關鍵詞:自由美學思想;八大山人;佛道文化
八大山人(亦作“八大”)作為明末清初的畫壇“四僧”之一,其畫作中“白眼”“冷眼”的標志性符號將其繪畫藝術成就推向新的高度,這種“以丑為美”的極端審美也催生了現代繪畫藝術創作的初芽。出生于皇室貴族、從小受到父輩藝術陶冶的他,年幼時便能畫青山綠水。由于近師董其昌,所以深受其影響。“逸”的意識強調個體,關注人與自然,超絕、放縱、釋放的審美背景將其觀照視角聚焦于荒寒蕭疏之景中。經歷過“三月十九日”之后,留戀舊山河之情彌補了他精神世界的空白,也使得他情緒化的創作手法與藝術特征凸顯,以恣意任性的筆墨揮灑下一只只怪鳥、一群群怪魚,留給世人的是無盡的爭議。現代繪畫藝術性的構成需要情感和自我抒發,尤其是對創作者生命意識的考察和價值追求的關注。八大山人一生以明代遺民自居,被時代拋棄的孤寂之感在他內心膨脹,通過入佛修道來躲避政治詭譎的同時,其也在潛移默化中形成了獨特的自由美學氣質。
一、物我兩忘的自由之風
如果要考察八大山人的畫作思想,就必須從其特殊的王孫、明遺民、僧人、明道者等幾重身份去理解。八大山人二十三歲削發為僧,而后輾轉徘徊于佛、道之間,“談吐趣中皆合道,文辭妙處不離禪”。宗教的傳情作用能對人的精神進行一定的溫養,但當我們欣賞八大山人的畫作時,會感受到其對自我精神世界的極度抒發,撲面而來的是一種壓抑、窒息的不安情緒。即便有飛蛾撲火的勇氣也無法改變慘痛的歷史現狀,當個體和時代發生巨大交鋒時,壓抑、沖擊會震碎一個孤傲的畫家,其在漫長的余生里不斷撿拾生命碎片,拼湊出自由的美學思想。
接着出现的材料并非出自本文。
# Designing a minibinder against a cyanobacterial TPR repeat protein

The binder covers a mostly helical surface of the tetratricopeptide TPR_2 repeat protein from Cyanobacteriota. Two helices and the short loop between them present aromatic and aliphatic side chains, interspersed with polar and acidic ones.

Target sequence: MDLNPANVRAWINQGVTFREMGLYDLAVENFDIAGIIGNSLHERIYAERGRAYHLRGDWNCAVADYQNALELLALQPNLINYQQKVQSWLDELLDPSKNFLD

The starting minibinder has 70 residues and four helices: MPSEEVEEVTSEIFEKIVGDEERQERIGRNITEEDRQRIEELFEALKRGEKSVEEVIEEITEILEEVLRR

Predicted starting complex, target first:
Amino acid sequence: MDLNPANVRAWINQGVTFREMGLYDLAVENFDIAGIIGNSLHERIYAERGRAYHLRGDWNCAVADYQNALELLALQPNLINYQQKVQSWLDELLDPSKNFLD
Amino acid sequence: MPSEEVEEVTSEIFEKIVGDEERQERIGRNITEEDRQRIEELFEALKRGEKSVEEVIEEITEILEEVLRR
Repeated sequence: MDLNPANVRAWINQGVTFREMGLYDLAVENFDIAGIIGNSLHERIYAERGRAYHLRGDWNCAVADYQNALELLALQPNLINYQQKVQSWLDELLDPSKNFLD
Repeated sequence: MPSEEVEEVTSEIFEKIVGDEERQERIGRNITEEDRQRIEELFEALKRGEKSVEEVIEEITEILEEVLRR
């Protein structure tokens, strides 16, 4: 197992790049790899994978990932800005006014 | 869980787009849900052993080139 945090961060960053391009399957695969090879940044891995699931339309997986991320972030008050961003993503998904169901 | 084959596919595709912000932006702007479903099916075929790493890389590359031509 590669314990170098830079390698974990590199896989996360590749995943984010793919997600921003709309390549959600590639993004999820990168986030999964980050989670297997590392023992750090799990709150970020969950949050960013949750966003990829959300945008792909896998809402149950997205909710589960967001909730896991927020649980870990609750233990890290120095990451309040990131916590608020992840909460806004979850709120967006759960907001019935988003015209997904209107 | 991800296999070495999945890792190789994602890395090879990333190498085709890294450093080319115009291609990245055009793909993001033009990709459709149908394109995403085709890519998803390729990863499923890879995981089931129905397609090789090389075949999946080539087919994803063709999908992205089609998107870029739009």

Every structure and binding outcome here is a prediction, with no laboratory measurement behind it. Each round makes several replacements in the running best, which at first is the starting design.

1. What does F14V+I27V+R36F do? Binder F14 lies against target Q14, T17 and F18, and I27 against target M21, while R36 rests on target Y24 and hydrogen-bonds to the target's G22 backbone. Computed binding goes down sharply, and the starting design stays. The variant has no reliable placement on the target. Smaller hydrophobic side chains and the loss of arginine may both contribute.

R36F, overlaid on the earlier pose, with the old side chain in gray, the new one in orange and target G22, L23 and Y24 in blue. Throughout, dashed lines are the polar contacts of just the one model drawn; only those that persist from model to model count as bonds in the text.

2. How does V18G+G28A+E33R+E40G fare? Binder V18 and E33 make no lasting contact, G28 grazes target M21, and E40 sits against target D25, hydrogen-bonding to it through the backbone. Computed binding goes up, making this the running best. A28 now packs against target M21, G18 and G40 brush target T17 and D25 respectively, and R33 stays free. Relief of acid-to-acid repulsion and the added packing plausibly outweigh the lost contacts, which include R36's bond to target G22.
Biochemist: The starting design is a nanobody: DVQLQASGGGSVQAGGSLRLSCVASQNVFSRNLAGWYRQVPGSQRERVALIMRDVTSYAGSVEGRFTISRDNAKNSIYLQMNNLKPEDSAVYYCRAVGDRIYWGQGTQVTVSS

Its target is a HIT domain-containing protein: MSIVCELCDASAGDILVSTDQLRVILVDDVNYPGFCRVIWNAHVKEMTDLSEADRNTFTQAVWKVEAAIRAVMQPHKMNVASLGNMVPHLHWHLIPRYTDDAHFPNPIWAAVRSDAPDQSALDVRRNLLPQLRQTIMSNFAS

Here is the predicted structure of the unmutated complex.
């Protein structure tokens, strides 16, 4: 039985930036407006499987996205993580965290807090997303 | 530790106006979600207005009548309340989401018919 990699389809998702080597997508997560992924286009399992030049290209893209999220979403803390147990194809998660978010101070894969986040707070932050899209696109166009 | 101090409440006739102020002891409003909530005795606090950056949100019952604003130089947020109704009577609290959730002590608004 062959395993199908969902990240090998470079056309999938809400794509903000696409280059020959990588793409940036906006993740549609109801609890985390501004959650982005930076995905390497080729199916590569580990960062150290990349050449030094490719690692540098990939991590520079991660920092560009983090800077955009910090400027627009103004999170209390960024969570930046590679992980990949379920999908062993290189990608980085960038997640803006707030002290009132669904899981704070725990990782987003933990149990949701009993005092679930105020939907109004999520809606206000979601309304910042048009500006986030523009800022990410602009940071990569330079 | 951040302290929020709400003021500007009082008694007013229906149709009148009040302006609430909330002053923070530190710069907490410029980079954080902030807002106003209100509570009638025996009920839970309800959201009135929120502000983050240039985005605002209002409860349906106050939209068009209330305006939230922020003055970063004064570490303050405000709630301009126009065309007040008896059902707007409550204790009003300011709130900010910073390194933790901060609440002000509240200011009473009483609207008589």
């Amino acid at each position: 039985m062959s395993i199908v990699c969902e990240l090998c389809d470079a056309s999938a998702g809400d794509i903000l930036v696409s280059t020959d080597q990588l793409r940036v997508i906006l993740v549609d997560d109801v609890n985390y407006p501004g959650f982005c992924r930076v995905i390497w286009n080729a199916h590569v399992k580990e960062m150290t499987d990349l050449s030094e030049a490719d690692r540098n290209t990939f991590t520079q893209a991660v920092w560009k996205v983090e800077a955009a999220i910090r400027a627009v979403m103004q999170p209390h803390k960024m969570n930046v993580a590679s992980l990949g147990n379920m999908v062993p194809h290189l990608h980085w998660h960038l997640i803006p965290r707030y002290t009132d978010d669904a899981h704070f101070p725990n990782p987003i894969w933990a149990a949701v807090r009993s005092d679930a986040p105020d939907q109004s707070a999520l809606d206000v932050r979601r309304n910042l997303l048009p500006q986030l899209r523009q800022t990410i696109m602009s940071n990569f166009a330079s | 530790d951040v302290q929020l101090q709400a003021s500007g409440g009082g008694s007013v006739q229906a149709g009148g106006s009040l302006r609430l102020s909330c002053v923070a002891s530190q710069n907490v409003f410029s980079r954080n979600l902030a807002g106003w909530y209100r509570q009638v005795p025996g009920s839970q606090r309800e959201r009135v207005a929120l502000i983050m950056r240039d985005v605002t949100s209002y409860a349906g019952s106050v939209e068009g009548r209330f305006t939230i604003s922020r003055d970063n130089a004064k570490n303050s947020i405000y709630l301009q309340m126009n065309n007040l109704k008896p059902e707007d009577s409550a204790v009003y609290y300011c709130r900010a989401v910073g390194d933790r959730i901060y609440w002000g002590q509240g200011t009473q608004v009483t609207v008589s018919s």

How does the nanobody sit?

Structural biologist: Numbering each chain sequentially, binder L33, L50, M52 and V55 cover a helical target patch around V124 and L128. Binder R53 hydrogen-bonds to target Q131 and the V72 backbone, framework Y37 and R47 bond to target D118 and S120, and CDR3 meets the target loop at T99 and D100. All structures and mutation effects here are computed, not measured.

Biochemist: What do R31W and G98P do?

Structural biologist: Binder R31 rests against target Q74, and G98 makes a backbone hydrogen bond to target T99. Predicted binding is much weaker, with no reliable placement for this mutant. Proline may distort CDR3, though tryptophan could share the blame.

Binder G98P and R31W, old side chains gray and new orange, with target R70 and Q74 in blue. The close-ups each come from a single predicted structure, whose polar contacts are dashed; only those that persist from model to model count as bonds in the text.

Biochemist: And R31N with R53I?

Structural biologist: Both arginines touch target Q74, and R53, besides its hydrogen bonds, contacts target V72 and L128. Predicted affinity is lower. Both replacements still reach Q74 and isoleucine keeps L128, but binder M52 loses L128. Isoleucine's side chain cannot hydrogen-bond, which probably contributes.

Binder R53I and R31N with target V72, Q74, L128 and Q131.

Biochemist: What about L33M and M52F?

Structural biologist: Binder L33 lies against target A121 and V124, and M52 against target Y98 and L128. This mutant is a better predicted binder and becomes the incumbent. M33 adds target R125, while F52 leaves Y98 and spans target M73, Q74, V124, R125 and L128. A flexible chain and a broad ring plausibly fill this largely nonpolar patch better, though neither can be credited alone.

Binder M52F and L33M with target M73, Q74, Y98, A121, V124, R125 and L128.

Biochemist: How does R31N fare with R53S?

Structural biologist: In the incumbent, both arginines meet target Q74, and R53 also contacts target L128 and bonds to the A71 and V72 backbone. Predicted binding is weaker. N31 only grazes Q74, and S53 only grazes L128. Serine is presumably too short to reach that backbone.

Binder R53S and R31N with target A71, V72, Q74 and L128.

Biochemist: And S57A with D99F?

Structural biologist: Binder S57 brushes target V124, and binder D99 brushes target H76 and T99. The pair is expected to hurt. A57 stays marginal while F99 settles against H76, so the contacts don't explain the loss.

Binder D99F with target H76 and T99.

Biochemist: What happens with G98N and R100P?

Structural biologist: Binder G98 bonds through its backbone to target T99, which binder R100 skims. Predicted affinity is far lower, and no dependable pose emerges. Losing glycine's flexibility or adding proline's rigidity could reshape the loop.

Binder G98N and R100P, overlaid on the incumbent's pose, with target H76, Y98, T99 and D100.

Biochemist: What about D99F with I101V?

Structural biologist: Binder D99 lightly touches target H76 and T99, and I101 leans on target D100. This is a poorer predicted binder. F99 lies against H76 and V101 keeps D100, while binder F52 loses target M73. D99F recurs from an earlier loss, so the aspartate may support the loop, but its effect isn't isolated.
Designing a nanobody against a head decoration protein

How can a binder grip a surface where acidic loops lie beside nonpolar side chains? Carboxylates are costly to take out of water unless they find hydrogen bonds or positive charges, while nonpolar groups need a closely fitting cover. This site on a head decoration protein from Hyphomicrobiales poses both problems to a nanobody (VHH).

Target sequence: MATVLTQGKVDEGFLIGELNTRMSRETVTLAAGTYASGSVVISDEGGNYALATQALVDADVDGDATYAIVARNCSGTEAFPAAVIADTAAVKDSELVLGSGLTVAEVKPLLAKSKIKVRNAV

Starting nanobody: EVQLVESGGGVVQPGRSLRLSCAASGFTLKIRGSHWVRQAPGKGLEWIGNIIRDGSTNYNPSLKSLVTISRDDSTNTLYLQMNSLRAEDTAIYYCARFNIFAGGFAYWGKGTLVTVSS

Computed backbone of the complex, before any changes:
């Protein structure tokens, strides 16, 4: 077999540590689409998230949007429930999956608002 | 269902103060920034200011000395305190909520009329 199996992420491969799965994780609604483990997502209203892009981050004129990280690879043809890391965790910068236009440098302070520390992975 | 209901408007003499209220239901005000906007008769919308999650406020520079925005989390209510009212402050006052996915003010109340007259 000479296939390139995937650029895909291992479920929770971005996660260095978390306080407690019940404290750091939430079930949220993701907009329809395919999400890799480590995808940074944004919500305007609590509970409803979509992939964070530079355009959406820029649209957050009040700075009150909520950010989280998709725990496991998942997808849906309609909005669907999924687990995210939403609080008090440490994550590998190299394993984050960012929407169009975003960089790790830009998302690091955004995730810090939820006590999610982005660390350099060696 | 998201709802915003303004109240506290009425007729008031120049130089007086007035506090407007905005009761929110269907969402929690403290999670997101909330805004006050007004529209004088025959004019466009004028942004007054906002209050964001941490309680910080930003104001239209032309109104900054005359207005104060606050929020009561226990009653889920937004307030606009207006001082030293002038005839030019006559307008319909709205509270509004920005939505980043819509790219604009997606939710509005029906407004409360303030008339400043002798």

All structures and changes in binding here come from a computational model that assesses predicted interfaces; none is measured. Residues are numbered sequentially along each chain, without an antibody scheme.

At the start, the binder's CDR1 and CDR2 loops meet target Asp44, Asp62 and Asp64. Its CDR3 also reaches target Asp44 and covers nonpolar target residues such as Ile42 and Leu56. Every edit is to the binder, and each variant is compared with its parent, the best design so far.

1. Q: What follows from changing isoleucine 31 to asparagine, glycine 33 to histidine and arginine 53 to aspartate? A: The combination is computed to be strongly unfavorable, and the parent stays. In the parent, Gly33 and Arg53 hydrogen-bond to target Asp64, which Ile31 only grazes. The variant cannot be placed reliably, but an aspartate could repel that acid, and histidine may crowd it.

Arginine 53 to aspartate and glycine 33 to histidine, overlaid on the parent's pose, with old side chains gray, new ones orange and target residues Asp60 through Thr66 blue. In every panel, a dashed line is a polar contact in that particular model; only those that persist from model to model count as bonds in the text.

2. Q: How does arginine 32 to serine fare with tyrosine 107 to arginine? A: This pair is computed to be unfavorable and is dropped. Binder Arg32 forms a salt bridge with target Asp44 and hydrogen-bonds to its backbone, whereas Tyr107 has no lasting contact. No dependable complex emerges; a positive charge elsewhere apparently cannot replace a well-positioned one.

要想探討八大山人的自由意識,就要先從“八大山人”四個字入手。他在六十歲時啟用此署名作畫,“八大山人”四字連起來仿佛“哭之、笑之”,啼笑皆非的字樣表露出其對清王朝的痛恨及對自我身世流亡的無可奈何,這是對社會身份不自由的排斥。好友澹雪性格與其相似,是一般倔強,故友病死獄中后,八大山人外出云游,此時期創作密集。于常理而言,家國俱損,親友皆故,前途黯淡無光,本應該對世間毫無留戀,但其“死生存亡,實為一體也”的生死觀在藝術創作維度拓展了自由美學的范疇。道家思想中充滿了對于人生的思索,將個人的精神寄托于宇宙廣闊天地之間,自然質樸的回歸觀本質上要求人產生對塵世的超脫感。對藝術創作者來說,需要將個人的審美剝離個體,將藝術創造與感性想象結合起來,藝術性地創造出純藝術品,如莊子的絕美藝術想象,在天地間寄托精神,留給后人豐富的美學瑰寶。而將天地與自我進行有效連接的途徑必然是“忘我”,這種消亡自我的方式是目的與過程的統一,恢復到純粹的自我,進而獲得自由的價值。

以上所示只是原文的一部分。